Daily administration of 3 g of marine omega-3’s EPA and DHA for 3 months significantly decreased feelings of anger and anxiety among substance abusers compared with placebo group [44]. Several clinical studies show that cognitive performance improves with increased anti-inflammatory consumption of marine omega-3 EPA and DHA [45, 46, 47]. Childhood and old age are two critical and vulnerable stages in life when the supply of marine omega-3 (EPA and DHA) are fundamental for good brain functioning.

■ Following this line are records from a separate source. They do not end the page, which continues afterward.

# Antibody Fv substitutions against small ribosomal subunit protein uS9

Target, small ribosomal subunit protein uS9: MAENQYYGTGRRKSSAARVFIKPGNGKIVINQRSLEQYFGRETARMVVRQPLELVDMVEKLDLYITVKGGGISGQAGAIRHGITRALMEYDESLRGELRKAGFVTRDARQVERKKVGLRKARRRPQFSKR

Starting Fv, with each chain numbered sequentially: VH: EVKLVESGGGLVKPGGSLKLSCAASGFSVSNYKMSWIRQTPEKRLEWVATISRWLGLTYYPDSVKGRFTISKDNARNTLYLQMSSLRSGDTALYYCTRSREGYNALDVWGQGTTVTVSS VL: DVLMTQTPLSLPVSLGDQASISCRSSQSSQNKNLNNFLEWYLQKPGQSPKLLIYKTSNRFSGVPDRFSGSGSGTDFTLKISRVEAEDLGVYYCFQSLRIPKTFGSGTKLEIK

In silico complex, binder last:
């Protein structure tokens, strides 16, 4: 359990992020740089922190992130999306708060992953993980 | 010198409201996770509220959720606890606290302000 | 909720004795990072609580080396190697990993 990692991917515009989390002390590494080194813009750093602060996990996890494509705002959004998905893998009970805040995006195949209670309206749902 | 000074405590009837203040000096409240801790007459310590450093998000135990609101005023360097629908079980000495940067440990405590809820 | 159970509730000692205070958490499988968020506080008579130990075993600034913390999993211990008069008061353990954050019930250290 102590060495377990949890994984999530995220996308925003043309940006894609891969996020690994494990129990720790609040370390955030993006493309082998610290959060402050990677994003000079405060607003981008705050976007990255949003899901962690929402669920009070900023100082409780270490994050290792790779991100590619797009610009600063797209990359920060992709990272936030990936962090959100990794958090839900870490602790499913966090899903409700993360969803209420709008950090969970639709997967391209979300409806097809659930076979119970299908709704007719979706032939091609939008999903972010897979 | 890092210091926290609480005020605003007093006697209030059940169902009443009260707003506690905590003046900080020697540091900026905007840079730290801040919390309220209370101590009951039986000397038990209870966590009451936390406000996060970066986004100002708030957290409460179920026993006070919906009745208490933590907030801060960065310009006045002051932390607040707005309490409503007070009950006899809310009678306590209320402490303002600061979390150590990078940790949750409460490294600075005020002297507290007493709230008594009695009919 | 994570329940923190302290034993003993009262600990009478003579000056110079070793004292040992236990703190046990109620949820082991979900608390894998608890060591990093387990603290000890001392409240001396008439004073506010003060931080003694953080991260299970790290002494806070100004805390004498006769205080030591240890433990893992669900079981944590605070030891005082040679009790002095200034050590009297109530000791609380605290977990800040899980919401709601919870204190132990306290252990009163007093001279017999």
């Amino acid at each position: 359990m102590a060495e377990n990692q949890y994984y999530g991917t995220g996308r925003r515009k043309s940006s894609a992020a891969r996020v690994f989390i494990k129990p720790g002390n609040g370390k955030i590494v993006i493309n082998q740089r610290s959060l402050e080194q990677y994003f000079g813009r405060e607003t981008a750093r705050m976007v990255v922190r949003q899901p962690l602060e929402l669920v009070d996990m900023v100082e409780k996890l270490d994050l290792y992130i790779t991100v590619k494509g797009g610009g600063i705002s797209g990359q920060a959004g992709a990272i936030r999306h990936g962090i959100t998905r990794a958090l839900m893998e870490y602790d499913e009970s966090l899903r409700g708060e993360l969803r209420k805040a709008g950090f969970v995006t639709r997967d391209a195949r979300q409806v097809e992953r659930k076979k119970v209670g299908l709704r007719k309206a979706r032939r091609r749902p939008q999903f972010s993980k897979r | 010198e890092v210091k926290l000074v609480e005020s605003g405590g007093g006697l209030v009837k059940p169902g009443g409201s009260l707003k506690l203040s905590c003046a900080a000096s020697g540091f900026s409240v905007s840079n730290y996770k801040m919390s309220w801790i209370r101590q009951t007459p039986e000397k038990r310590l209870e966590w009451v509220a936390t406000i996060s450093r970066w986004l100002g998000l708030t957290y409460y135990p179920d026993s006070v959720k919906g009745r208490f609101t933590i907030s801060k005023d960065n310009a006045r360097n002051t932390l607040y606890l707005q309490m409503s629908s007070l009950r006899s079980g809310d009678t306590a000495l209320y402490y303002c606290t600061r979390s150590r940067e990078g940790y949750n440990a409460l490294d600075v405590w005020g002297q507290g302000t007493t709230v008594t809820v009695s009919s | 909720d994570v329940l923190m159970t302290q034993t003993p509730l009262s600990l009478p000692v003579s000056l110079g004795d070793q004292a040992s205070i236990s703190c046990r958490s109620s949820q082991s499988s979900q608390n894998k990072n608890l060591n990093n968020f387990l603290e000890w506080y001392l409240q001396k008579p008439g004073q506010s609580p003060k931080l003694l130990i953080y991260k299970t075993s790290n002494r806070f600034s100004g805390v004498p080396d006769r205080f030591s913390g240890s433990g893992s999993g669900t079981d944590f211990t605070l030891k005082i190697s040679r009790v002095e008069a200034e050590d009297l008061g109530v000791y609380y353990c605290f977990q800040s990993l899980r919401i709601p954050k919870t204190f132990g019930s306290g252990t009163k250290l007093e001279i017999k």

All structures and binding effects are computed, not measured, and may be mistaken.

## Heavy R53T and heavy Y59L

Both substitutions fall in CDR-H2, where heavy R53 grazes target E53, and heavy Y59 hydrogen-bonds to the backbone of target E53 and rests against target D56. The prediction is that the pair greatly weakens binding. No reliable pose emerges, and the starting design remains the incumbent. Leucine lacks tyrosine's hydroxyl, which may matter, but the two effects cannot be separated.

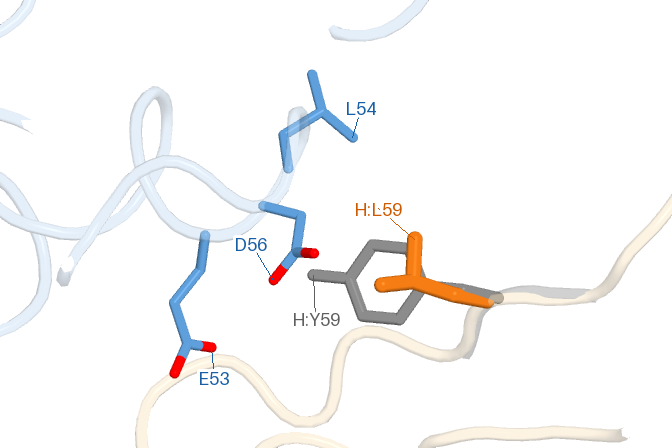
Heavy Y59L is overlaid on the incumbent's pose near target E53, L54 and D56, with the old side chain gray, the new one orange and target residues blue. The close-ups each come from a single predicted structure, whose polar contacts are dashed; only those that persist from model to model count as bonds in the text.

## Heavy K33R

In these periods, omega-3 deficiency is associated with learning and memory deficits as well as mood.
 
The possible mechanism may be that when neurons are stimulated with neurotransmitters both marine omega-3 EPA and DHA and omega-6 arachidonic acid (AA) are released from membrane phospholipids and metabolized in the brain giving rise to a series of bioactive compounds such as prostaglandins, thromboxanes, leukotrienes, lipoxins, resolvins and protectins, including neuroprotectin D1 from free DHA. These bioactive local “hormones” can modulate and influence several pathways relating to neurotransmitters such as serotonin, noradrenalin that affect the rate of heart contractions, acetylcholine affecting sustained attention, and dopamine affecting reward-driven learning in the brain [48, 49, 50].